L’UNRAE, l’associazione delle case estere, conferma che il mercato tenderà a chiudere il 2012 appena sopra 1,4 milioni di vetture, in calo del 20% rispetto all’anno precedente.  E l’anno prossimo sarà pure peggio: circa 1.358.000 immatricolazioni, riportandoci indietro ai livelli pre-anni ’80, sostiene l’UNRAE.
Altro che luce in fondo al tunnel!
Numerologo Sincero

Legenda a grafici.
I grafici evidenziano le variazioni in percentuale delle immatricolazioni nel mese delle principali marche utilizzando quattro colori:
- Verde: immatricolazioni in crescita in valore assoluto, ovvero maggior numero di unità immatricolate rispetto al corrispondente periodo dell’anno precedente.
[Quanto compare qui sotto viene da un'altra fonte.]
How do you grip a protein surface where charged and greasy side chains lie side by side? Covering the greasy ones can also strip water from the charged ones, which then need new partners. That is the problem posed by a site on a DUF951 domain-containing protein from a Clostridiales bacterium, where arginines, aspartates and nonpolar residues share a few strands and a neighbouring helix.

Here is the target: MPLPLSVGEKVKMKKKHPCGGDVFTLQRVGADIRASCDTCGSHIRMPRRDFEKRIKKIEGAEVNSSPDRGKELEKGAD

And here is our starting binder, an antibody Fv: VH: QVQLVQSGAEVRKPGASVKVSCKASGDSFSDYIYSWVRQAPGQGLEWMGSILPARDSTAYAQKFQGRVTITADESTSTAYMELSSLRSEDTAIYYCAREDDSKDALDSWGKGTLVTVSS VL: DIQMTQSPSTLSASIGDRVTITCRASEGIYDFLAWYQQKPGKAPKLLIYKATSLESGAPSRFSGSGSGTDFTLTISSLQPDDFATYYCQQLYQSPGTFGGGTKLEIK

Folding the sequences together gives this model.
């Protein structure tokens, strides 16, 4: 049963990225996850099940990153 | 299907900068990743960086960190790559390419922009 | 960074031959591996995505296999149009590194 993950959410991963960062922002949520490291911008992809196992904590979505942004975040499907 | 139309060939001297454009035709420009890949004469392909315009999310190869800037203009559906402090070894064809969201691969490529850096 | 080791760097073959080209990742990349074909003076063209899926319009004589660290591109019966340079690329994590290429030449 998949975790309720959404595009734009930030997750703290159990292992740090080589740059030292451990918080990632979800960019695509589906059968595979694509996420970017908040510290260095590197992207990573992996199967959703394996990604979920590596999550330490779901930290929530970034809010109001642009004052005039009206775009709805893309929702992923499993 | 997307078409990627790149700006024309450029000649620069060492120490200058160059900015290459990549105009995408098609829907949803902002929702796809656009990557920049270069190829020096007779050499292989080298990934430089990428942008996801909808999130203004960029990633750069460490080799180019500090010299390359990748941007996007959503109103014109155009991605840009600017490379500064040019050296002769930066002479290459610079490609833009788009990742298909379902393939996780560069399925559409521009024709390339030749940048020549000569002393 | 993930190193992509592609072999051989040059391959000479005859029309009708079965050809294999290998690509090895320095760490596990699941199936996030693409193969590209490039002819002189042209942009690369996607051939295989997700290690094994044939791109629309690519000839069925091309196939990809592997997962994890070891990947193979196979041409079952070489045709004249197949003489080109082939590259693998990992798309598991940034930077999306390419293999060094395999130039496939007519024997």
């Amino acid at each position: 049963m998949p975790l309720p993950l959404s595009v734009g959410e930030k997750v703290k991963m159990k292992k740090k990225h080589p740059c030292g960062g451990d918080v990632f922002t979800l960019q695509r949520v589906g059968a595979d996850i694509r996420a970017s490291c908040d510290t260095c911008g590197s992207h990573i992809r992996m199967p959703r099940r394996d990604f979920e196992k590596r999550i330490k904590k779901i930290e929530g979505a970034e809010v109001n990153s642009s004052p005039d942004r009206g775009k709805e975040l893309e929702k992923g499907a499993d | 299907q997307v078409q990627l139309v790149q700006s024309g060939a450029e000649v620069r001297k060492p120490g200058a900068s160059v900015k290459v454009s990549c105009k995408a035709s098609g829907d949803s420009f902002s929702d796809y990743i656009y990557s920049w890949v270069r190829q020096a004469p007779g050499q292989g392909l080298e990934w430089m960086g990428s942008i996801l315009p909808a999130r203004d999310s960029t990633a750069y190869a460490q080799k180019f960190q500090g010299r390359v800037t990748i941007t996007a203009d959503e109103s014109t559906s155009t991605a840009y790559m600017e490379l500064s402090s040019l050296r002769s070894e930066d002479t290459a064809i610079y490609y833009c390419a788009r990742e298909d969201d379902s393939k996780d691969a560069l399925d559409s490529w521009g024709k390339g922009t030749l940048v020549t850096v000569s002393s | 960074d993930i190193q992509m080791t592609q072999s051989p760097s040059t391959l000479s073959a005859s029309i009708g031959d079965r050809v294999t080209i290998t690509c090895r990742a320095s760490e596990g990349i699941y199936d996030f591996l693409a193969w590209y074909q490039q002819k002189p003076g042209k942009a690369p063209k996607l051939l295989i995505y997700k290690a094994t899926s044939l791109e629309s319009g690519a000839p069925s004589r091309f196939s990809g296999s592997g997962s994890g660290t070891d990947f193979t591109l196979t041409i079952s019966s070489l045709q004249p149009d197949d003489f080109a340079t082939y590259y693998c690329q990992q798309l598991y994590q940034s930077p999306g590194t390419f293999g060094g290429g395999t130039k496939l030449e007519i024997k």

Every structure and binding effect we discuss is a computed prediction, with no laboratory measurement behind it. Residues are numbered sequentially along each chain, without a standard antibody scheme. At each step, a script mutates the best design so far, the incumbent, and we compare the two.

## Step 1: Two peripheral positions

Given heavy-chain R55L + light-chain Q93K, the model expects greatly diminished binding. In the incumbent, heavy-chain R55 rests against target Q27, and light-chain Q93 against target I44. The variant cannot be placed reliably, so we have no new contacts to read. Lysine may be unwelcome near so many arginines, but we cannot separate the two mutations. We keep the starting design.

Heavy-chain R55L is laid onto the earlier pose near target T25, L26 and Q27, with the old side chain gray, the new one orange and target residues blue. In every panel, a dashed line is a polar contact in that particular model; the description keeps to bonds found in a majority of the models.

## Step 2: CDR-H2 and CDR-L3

Guadagno in volumi e in quota di mercato.
- Giallo: immatricolazioni in crescita rispetto alla media del mercato (linea arancio) nel periodo in esame, seppur inferiori a quelle nello stesso periodo dell’anno precedente. Volumi quindi in calo, ma aumento della quota di mercato.
- Arancio: valore medio del mercato
- Rosso: immatricolazioni in calo superiore alla media del mercato (linea arancio). Calo sia di volumi, sia di quota di mercato.